What is Neuropathy, and How Do I Recognize Neuropathy Symptoms?
What does neuropathy mean?
Neuropathy on its own is a broad term that points to nerve damage somewhere in the body, almost always in the extremities, which is why it’s also commonly called Peripheral Neuropathy. When these peripheral nerves are damaged, it can inhibit the process of your nerves sending signals back and forth between the spinal cord and the rest of the body.
How Do I Know If I have Neuropathy?
Learn How to Identify the Symptoms of Neuropathy
As with many medical conditions, symptoms can be hard to pinpoint on their own. That’s why it’s important to consider the big picture – if you have more than one or two of the common symptoms, it’s time to reach out to an expert, before your symptoms become worse!
Common Neuropathy Symptoms Include:
- Numbness – especially in the hands and feet
- Painful Tingling Sensations
- Trouble sleeping or getting comfortable at night
- Shooting pain down legs or arms
- Extreme sensitivity to touch
- Constant muscle weakness or aching
- Blood Pressure Issues
- Regular loss of balance or coordination issues
- Trouble regulating temperature in hands or feet
- Sharp, burning, or throbbing pain in specific areas of the body
This list is by no means exhaustive, but if any of them sound familiar, we recommend taking our Neuropathy Quiz to rate your own symptoms and gauge whether or not you might have neuropathy – and how far it might have progressed.
What Caused My Neuropathy?
Neuropathy can stem from many different disorders or underlying health symptoms.
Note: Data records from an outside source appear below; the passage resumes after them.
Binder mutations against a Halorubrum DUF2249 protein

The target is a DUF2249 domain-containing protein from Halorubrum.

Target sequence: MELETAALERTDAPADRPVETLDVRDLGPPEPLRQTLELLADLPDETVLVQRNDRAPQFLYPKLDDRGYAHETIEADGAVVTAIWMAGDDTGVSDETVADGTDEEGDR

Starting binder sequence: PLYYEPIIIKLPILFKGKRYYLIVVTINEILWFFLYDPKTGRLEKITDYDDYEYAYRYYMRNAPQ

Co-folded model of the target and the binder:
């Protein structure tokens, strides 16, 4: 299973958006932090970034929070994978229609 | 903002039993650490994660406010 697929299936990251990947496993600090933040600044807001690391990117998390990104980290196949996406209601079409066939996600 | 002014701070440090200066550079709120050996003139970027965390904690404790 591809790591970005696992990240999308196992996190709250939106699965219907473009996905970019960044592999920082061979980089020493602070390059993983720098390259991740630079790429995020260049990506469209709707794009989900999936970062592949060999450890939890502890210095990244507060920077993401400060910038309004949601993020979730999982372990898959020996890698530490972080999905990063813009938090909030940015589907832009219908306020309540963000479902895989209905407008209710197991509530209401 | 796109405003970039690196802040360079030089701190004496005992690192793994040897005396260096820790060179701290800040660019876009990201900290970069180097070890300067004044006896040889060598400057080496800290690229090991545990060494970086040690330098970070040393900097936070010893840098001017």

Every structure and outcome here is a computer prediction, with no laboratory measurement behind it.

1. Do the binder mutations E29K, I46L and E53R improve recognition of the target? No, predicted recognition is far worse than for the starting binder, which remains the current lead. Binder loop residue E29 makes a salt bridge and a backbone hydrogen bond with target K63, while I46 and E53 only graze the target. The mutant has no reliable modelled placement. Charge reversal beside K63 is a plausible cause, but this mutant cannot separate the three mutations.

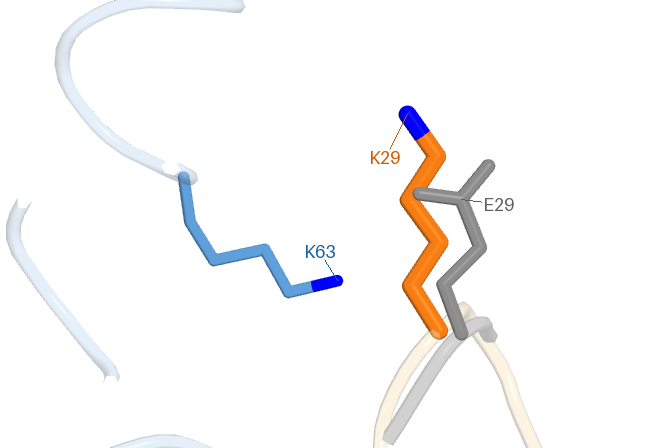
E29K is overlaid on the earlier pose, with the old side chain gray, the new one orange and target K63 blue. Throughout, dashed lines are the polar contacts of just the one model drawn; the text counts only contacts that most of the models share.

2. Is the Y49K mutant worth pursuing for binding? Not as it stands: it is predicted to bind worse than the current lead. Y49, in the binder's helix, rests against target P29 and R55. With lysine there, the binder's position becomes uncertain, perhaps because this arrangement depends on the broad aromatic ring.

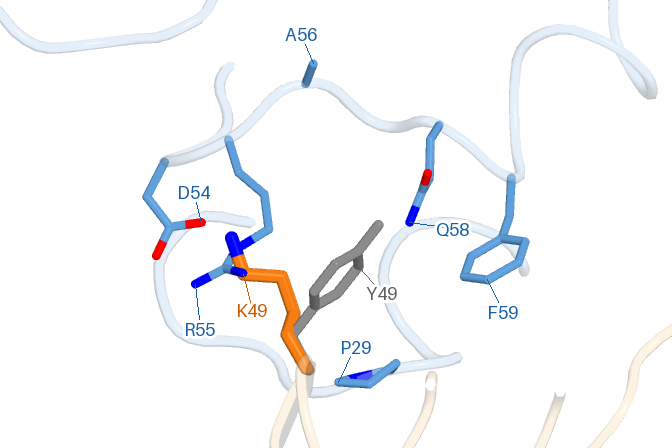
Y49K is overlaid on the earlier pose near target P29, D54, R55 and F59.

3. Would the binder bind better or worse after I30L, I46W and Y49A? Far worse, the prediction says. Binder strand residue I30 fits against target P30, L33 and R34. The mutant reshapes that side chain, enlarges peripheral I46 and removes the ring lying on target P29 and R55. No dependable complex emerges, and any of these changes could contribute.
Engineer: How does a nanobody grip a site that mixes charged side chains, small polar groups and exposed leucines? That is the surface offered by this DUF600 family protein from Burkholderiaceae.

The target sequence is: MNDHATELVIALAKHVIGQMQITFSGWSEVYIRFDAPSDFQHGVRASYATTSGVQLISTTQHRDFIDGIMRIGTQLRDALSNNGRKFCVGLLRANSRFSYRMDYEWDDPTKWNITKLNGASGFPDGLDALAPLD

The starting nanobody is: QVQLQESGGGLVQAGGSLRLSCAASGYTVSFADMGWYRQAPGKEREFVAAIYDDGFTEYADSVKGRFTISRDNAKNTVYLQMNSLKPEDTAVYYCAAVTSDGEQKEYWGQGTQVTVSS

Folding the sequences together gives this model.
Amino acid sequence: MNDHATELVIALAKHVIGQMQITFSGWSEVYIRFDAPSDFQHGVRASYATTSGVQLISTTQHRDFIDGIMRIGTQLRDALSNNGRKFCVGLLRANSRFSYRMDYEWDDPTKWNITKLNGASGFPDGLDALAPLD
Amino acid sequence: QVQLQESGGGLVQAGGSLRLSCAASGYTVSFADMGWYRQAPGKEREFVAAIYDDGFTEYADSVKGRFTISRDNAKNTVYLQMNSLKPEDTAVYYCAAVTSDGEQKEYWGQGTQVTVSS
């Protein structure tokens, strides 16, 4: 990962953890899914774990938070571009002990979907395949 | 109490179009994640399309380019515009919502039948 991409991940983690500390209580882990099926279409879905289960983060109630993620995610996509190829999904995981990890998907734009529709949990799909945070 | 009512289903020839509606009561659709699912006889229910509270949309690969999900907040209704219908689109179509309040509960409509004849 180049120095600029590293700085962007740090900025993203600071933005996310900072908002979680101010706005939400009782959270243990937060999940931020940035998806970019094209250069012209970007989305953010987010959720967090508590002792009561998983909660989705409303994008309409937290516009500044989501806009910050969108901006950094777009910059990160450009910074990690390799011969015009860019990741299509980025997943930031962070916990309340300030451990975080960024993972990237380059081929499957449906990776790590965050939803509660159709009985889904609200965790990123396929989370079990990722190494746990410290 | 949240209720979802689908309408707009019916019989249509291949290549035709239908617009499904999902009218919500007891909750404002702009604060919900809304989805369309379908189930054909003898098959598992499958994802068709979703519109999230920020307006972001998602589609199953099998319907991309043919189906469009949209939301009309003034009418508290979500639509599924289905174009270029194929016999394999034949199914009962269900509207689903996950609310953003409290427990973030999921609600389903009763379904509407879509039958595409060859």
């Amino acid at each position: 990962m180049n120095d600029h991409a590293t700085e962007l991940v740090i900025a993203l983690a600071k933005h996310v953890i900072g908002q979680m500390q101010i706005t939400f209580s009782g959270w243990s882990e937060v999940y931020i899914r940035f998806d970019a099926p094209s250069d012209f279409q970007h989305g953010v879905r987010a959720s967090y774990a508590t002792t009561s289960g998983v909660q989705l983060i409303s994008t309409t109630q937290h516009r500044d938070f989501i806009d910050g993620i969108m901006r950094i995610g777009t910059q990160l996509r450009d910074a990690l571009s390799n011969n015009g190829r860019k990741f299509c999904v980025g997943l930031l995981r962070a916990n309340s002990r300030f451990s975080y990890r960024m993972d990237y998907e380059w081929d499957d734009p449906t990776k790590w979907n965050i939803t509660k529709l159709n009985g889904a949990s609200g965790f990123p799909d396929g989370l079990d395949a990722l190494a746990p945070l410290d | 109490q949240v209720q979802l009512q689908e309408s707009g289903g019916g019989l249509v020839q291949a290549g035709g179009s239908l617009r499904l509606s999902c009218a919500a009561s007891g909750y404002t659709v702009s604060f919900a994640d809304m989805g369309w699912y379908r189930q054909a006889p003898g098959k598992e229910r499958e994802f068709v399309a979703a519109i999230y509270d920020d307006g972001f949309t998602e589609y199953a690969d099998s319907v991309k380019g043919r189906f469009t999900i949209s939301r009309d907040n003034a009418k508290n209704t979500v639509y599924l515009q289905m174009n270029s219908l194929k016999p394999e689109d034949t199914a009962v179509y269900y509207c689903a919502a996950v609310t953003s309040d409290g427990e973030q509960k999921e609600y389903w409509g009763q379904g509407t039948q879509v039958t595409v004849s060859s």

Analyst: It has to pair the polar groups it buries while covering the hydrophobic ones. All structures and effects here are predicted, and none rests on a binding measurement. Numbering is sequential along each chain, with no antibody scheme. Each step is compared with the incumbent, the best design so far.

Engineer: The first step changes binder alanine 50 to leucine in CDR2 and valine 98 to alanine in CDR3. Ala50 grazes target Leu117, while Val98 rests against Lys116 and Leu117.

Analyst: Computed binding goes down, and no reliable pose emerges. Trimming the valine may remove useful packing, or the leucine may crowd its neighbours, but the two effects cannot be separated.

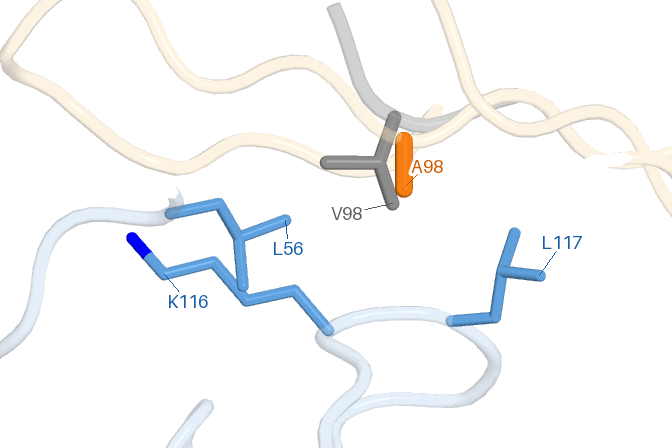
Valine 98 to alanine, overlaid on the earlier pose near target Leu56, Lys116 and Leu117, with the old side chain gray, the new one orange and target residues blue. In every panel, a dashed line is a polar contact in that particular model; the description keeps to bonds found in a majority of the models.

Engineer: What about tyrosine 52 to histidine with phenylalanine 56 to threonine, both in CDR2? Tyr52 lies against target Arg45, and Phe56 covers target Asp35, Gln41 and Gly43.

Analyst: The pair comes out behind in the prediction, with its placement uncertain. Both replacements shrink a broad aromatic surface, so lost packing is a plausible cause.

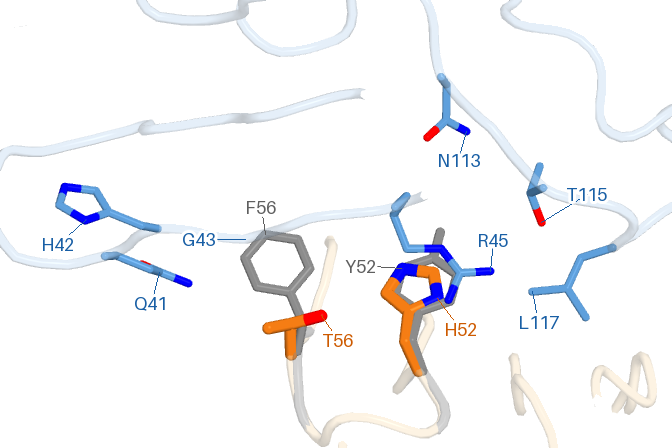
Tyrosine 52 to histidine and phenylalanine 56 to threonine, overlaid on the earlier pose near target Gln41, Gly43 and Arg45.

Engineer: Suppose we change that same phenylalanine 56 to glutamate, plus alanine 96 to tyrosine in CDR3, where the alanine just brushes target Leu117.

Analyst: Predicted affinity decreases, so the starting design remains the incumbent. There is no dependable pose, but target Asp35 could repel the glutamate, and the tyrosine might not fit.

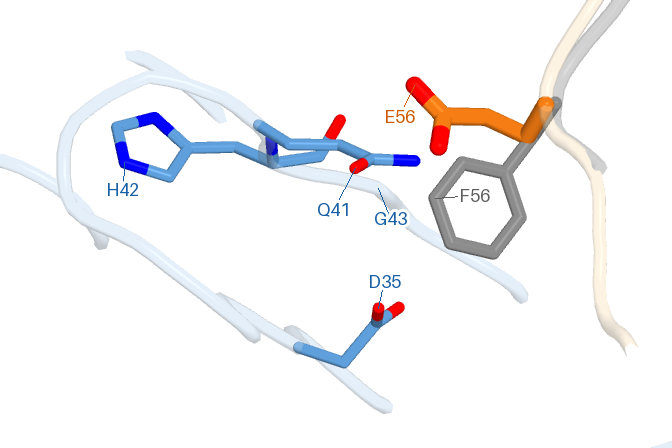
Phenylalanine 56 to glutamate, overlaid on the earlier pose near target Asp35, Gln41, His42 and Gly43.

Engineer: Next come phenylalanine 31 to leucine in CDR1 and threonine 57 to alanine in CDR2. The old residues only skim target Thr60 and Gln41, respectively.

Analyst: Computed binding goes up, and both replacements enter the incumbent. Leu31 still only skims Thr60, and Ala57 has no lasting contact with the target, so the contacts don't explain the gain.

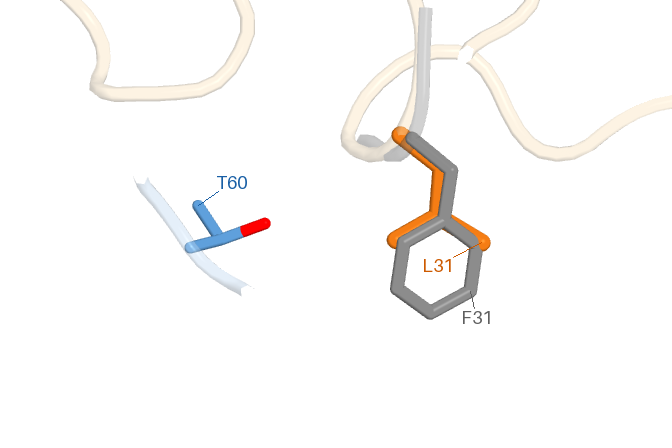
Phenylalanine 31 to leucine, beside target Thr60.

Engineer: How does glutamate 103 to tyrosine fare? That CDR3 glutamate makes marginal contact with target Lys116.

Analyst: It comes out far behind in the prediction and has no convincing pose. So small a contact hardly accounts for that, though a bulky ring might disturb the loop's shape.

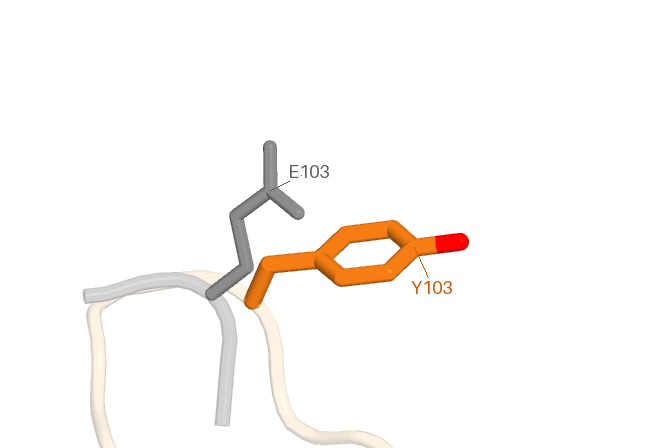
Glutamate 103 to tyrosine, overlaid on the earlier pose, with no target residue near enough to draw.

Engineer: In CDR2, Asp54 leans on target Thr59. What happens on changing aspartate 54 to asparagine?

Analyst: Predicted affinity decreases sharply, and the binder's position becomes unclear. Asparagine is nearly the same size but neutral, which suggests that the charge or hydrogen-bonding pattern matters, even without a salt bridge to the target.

If you start to experience symptoms of neuropathy, consider what other health problems might be contributing.
Some of the more common Causes of Neuropathy include:
- Post-Surgical Side-Effects
- Toxin Exposure
- Bodily Trauma
- Medication induced
- Autoimmune disorders
- Kidney disorders
What are the four main types of Neuropathy?
- Peripheral Neuropathy – the most common type you’re likely to hear about, leading to nerve pain and numbness in the extremities.
- Autonomic Neuropathy – in a way, this is the opposite of peripheral neuropathy, since it’s defined by internal nerve damage that inhibits systemic processes. Automatic processes (like digestion, for example) are affected by malfunctioning nerves.
- Proximal Neuropathy – this is the type of neuropathy most commonly seen in people with type 2 diabetes.
- Focal Neuropathy – Also known as Mononeuropathy, this type of neuropathy is focused on specific, individual nerve(s).